> _Exercise_: Print the data below again in full, exactly as it stands, with no images.
┌─ Data extract
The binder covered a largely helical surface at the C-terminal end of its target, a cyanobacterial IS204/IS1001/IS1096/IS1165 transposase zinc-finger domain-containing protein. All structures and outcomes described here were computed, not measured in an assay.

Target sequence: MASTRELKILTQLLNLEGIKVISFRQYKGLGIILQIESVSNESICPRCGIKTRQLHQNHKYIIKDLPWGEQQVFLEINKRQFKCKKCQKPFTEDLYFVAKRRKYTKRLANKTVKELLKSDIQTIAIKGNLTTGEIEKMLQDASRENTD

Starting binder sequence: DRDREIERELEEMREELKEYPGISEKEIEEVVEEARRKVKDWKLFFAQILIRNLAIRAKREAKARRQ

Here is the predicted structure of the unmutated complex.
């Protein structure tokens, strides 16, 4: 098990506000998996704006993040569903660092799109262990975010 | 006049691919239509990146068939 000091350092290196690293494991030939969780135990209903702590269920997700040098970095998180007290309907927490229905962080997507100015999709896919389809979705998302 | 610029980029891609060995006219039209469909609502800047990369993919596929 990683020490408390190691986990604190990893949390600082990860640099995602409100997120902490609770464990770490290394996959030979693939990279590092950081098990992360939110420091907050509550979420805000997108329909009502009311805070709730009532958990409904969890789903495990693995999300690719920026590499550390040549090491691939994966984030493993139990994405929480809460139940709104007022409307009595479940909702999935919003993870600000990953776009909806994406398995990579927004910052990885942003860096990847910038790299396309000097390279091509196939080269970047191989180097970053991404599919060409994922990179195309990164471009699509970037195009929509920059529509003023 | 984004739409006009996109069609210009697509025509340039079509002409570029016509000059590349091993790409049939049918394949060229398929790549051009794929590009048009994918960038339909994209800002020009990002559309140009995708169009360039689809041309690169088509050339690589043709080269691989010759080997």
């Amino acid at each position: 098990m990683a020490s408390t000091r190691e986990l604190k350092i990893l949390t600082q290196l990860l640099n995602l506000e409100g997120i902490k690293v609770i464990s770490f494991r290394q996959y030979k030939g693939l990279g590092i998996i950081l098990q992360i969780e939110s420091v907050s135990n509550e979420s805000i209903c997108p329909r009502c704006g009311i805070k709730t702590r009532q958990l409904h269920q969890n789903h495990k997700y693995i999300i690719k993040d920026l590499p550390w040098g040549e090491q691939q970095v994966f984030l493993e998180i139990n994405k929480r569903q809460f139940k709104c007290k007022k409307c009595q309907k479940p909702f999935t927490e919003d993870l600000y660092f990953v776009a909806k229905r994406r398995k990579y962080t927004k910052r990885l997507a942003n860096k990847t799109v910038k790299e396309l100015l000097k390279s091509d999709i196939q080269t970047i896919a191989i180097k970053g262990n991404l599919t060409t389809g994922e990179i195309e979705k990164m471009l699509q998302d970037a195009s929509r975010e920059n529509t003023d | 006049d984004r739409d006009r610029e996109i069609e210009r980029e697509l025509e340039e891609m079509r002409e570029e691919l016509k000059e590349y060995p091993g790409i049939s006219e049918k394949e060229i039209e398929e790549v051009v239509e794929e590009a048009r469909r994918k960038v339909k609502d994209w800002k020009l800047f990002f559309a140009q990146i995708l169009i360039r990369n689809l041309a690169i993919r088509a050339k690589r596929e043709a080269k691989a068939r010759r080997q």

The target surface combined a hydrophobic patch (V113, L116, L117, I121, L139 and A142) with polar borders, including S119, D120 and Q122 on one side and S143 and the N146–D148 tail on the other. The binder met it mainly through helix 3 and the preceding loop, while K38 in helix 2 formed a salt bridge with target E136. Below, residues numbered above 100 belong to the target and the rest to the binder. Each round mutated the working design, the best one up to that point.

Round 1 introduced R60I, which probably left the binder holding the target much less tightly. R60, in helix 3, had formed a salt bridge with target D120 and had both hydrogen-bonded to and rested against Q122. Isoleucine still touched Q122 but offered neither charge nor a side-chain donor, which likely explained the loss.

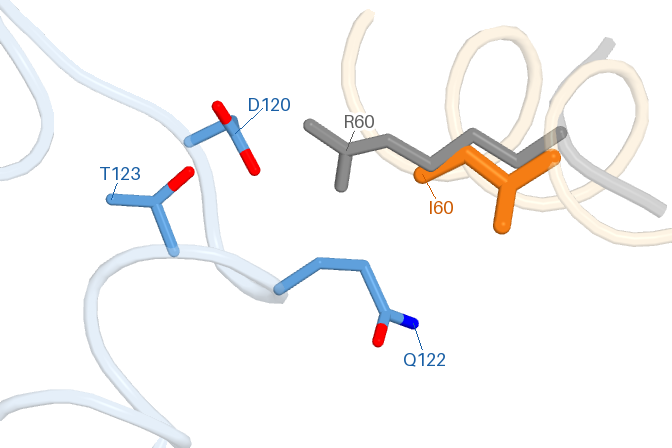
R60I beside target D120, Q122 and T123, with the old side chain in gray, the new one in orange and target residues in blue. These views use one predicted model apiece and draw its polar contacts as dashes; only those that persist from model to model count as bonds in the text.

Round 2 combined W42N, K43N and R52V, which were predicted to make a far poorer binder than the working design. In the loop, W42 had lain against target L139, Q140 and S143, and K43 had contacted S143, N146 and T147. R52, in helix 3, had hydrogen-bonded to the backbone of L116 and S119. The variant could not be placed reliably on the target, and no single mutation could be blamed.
└─
> _Solution_:
The binder covered a largely helical surface at the C-terminal end of its target, a cyanobacterial IS204/IS1001/IS1096/IS1165 transposase zinc-finger domain-containing protein. All structures and outcomes described here were computed, not measured in an assay.

Target sequence: MASTRELKILTQLLNLEGIKVISFRQYKGLGIILQIESVSNESICPRCGIKTRQLHQNHKYIIKDLPWGEQQVFLEINKRQFKCKKCQKPFTEDLYFVAKRRKYTKRLANKTVKELLKSDIQTIAIKGNLTTGEIEKMLQDASRENTD

Starting binder sequence: DRDREIERELEEMREELKEYPGISEKEIEEVVEEARRKVKDWKLFFAQILIRNLAIRAKREAKARRQ

Here is the predicted structure of the unmutated complex.
């Protein structure tokens, strides 16, 4: 098990506000998996704006993040569903660092799109262990975010 | 006049691919239509990146068939 000091350092290196690293494991030939969780135990209903702590269920997700040098970095998180007290309907927490229905962080997507100015999709896919389809979705998302 | 610029980029891609060995006219039209469909609502800047990369993919596929 990683020490408390190691986990604190990893949390600082990860640099995602409100997120902490609770464990770490290394996959030979693939990279590092950081098990992360939110420091907050509550979420805000997108329909009502009311805070709730009532958990409904969890789903495990693995999300690719920026590499550390040549090491691939994966984030493993139990994405929480809460139940709104007022409307009595479940909702999935919003993870600000990953776009909806994406398995990579927004910052990885942003860096990847910038790299396309000097390279091509196939080269970047191989180097970053991404599919060409994922990179195309990164471009699509970037195009929509920059529509003023 | 984004739409006009996109069609210009697509025509340039079509002409570029016509000059590349091993790409049939049918394949060229398929790549051009794929590009048009994918960038339909994209800002020009990002559309140009995708169009360039689809041309690169088509050339690589043709080269691989010759080997």
């Amino acid at each position: 098990m990683a020490s408390t000091r190691e986990l604190k350092i990893l949390t600082q290196l990860l640099n995602l506000e409100g997120i902490k690293v609770i464990s770490f494991r290394q996959y030979k030939g693939l990279g590092i998996i950081l098990q992360i969780e939110s420091v907050s135990n509550e979420s805000i209903c997108p329909r009502c704006g009311i805070k709730t702590r009532q958990l409904h269920q969890n789903h495990k997700y693995i999300i690719k993040d920026l590499p550390w040098g040549e090491q691939q970095v994966f984030l493993e998180i139990n994405k929480r569903q809460f139940k709104c007290k007022k409307c009595q309907k479940p909702f999935t927490e919003d993870l600000y660092f990953v776009a909806k229905r994406r398995k990579y962080t927004k910052r990885l997507a942003n860096k990847t799109v910038k790299e396309l100015l000097k390279s091509d999709i196939q080269t970047i896919a191989i180097k970053g262990n991404l599919t060409t389809g994922e990179i195309e979705k990164m471009l699509q998302d970037a195009s929509r975010e920059n529509t003023d | 006049d984004r739409d006009r610029e996109i069609e210009r980029e697509l025509e340039e891609m079509r002409e570029e691919l016509k000059e590349y060995p091993g790409i049939s006219e049918k394949e060229i039209e398929e790549v051009v239509e794929e590009a048009r469909r994918k960038v339909k609502d994209w800002k020009l800047f990002f559309a140009q990146i995708l169009i360039r990369n689809l041309a690169i993919r088509a050339k690589r596929e043709a080269k691989a068939r010759r080997q």

The target surface combined a hydrophobic patch (V113, L116, L117, I121, L139 and A142) with polar borders, including S119, D120 and Q122 on one side and S143 and the N146–D148 tail on the other. The binder met it mainly through helix 3 and the preceding loop, while K38 in helix 2 formed a salt bridge with target E136. Below, residues numbered above 100 belong to the target and the rest to the binder. Each round mutated the working design, the best one up to that point.

Round 1 introduced R60I, which probably left the binder holding the target much less tightly. R60, in helix 3, had formed a salt bridge with target D120 and had both hydrogen-bonded to and rested against Q122. Isoleucine still touched Q122 but offered neither charge nor a side-chain donor, which likely explained the loss.

R60I beside target D120, Q122 and T123, with the old side chain in gray, the new one in orange and target residues in blue. These views use one predicted model apiece and draw its polar contacts as dashes; only those that persist from model to model count as bonds in the text.

Round 2 combined W42N, K43N and R52V, which were predicted to make a far poorer binder than the working design. In the loop, W42 had lain against target L139, Q140 and S143, and K43 had contacted S143, N146 and T147. R52, in helix 3, had hydrogen-bonded to the backbone of L116 and S119. The variant could not be placed reliably on the target, and no single mutation could be blamed.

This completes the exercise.